» GIVEN RECORDS
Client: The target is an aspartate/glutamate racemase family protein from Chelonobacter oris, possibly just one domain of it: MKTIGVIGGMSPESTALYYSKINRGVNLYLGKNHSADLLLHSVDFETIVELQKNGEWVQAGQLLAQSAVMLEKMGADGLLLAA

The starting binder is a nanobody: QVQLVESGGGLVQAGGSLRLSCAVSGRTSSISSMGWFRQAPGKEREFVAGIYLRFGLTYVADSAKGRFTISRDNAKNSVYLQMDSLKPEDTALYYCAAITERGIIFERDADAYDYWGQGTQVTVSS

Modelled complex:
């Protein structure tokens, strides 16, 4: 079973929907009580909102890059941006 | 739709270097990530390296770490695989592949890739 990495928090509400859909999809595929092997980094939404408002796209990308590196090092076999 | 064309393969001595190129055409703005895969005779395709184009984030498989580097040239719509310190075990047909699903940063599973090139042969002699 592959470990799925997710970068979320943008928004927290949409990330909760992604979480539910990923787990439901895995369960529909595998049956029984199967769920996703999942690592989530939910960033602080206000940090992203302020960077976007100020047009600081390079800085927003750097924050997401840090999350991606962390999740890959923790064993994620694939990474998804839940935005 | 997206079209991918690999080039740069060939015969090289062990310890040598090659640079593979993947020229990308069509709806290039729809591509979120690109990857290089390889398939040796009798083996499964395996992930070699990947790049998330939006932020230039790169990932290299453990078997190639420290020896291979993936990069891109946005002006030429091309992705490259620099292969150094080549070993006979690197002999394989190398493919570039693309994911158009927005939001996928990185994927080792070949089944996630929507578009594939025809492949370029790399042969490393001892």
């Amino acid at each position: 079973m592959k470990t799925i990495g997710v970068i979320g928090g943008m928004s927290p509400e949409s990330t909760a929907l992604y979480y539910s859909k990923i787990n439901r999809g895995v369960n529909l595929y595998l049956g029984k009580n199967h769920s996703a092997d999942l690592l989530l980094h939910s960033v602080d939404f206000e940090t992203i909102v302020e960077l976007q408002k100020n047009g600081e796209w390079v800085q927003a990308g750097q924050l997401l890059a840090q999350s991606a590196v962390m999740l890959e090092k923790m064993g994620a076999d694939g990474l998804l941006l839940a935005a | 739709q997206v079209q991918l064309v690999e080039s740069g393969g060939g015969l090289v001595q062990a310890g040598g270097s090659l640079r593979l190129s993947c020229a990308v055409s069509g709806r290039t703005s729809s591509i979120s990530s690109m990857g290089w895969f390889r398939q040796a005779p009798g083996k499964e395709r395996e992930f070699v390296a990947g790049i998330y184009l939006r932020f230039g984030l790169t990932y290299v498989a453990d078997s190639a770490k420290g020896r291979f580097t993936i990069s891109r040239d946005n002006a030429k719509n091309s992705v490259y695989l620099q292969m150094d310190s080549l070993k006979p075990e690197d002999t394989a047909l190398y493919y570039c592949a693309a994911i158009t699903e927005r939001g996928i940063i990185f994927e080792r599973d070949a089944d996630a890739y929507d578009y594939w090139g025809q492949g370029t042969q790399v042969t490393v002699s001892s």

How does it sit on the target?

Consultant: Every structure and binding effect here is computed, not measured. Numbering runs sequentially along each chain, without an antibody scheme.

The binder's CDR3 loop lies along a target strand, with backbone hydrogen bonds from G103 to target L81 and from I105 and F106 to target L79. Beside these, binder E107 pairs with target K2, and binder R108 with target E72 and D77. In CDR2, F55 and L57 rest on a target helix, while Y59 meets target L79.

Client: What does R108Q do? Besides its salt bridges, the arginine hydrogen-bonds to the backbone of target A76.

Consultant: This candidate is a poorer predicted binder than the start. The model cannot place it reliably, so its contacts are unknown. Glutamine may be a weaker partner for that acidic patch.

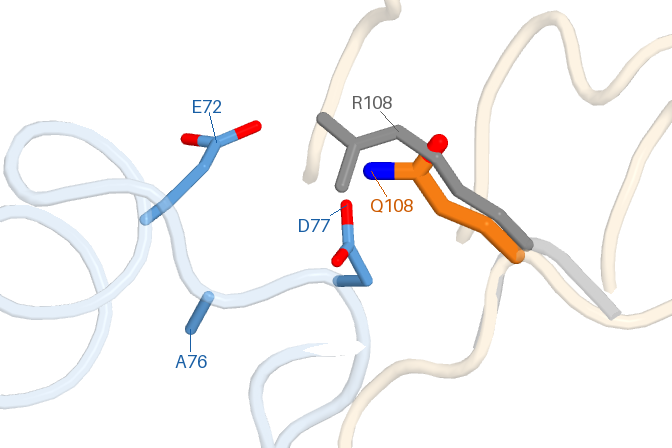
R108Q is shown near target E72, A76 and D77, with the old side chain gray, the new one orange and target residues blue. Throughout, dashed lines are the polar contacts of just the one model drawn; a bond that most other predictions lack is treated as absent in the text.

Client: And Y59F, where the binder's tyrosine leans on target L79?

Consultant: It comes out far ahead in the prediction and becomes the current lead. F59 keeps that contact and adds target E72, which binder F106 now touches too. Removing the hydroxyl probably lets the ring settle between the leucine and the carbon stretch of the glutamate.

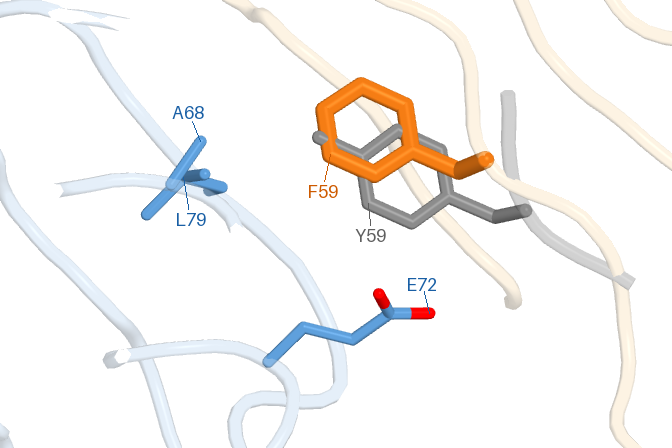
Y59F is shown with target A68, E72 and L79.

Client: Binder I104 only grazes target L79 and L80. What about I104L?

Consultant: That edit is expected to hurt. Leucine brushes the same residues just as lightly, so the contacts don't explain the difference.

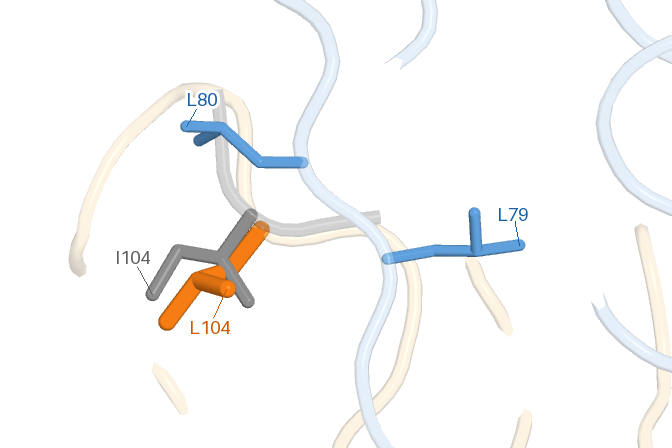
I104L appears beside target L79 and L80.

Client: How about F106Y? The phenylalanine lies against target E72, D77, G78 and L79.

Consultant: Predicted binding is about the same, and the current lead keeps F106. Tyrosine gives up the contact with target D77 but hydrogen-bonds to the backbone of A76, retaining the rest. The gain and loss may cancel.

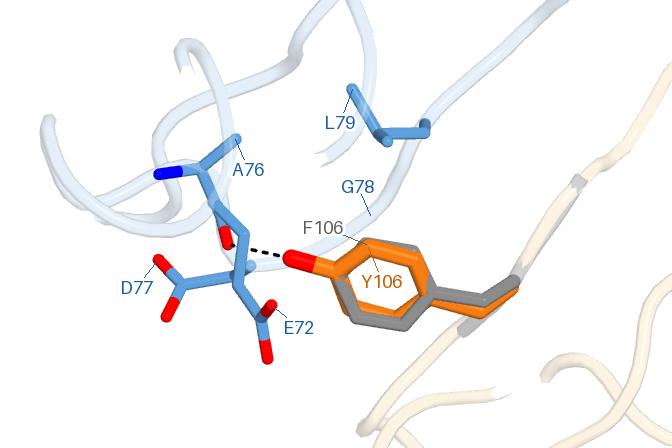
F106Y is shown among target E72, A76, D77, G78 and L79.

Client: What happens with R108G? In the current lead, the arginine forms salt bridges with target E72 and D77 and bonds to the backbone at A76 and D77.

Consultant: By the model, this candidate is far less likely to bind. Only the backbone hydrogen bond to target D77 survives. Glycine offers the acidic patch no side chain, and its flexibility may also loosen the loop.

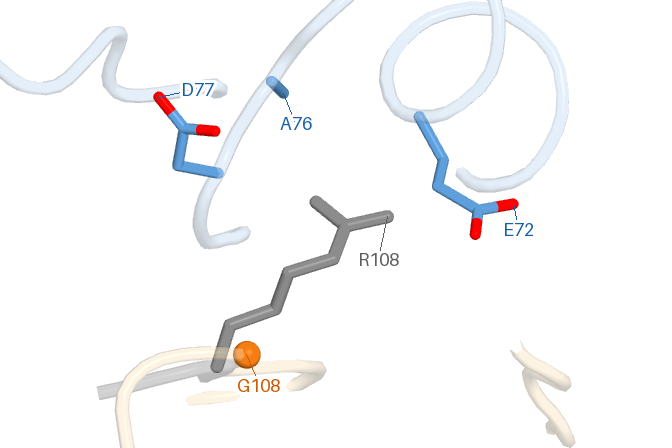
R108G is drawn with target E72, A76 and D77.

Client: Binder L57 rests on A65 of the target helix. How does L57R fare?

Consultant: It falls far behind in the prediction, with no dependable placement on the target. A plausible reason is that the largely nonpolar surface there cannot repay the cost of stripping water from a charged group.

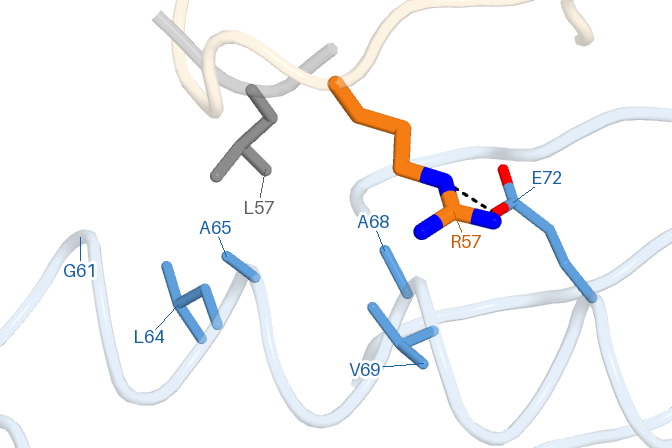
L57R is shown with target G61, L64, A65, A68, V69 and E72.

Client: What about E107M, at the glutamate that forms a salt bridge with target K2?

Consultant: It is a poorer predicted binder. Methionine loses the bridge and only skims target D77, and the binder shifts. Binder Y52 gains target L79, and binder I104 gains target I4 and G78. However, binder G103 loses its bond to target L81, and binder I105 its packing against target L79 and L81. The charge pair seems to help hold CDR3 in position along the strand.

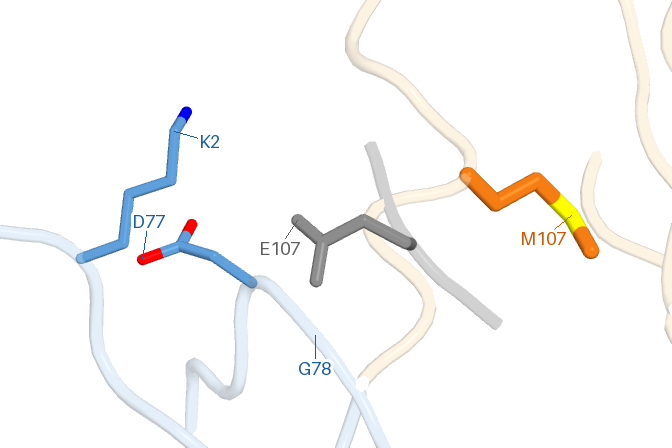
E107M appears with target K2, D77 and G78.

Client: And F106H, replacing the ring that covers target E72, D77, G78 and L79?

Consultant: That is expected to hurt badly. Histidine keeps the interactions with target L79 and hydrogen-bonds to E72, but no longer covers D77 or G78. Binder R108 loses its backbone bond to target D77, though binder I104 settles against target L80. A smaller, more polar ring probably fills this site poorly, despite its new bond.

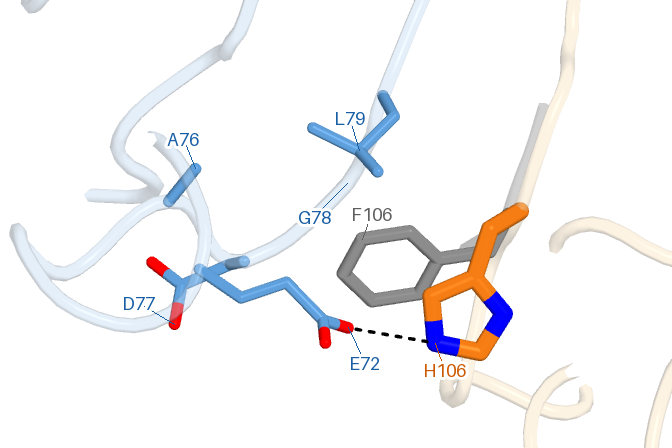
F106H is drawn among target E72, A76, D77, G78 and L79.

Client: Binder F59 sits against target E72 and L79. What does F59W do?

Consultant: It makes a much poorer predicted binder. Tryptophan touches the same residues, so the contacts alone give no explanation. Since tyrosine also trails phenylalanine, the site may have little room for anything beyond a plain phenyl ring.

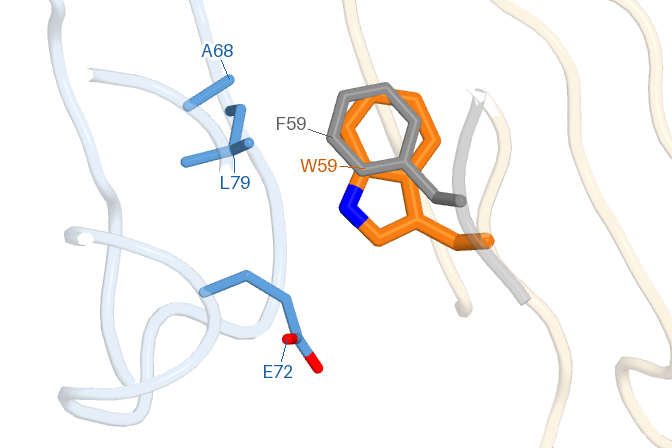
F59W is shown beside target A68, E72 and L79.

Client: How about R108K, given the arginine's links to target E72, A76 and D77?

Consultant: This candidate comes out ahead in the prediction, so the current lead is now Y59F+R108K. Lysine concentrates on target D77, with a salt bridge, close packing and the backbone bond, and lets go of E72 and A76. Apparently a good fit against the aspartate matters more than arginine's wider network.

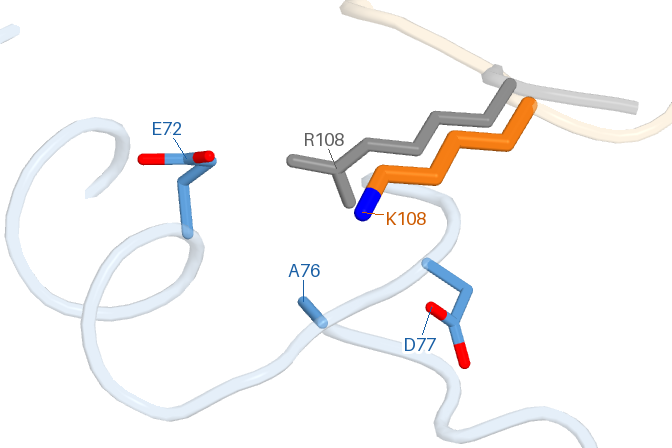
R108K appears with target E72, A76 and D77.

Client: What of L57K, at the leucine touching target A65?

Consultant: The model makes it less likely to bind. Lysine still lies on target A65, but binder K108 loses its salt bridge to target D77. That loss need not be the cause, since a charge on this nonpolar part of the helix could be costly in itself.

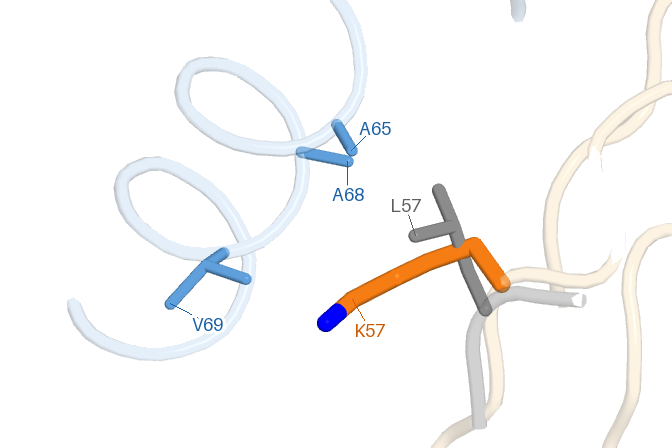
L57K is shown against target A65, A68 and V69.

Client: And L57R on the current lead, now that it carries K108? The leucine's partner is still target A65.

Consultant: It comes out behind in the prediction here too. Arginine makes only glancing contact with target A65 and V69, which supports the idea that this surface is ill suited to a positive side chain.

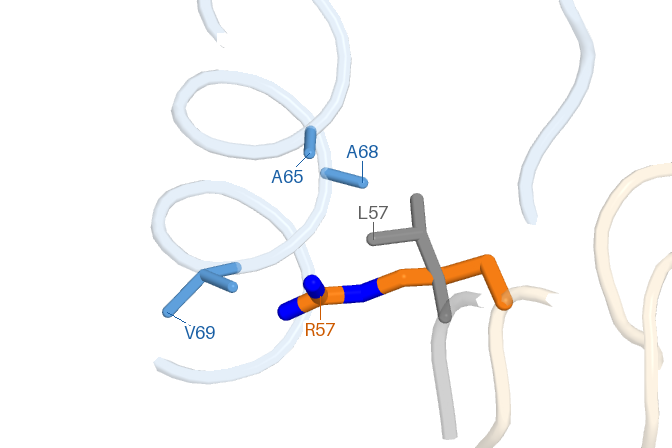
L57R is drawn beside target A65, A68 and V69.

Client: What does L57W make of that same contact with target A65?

» ABOUT THIS TASK
Each line containing "which" belongs in the answer; pick these out of the material and copy them.

» THE ANSWER
Consultant: It comes out far ahead in the prediction and becomes the current lead. F59 keeps that contact and adds target E72, which binder F106 now touches too. Removing the hydroxyl probably lets the ring settle between the leucine and the carbon stretch of the glutamate.
Consultant: It comes out behind in the prediction here too. Arginine makes only glancing contact with target A65 and V69, which supports the idea that this surface is ill suited to a positive side chain.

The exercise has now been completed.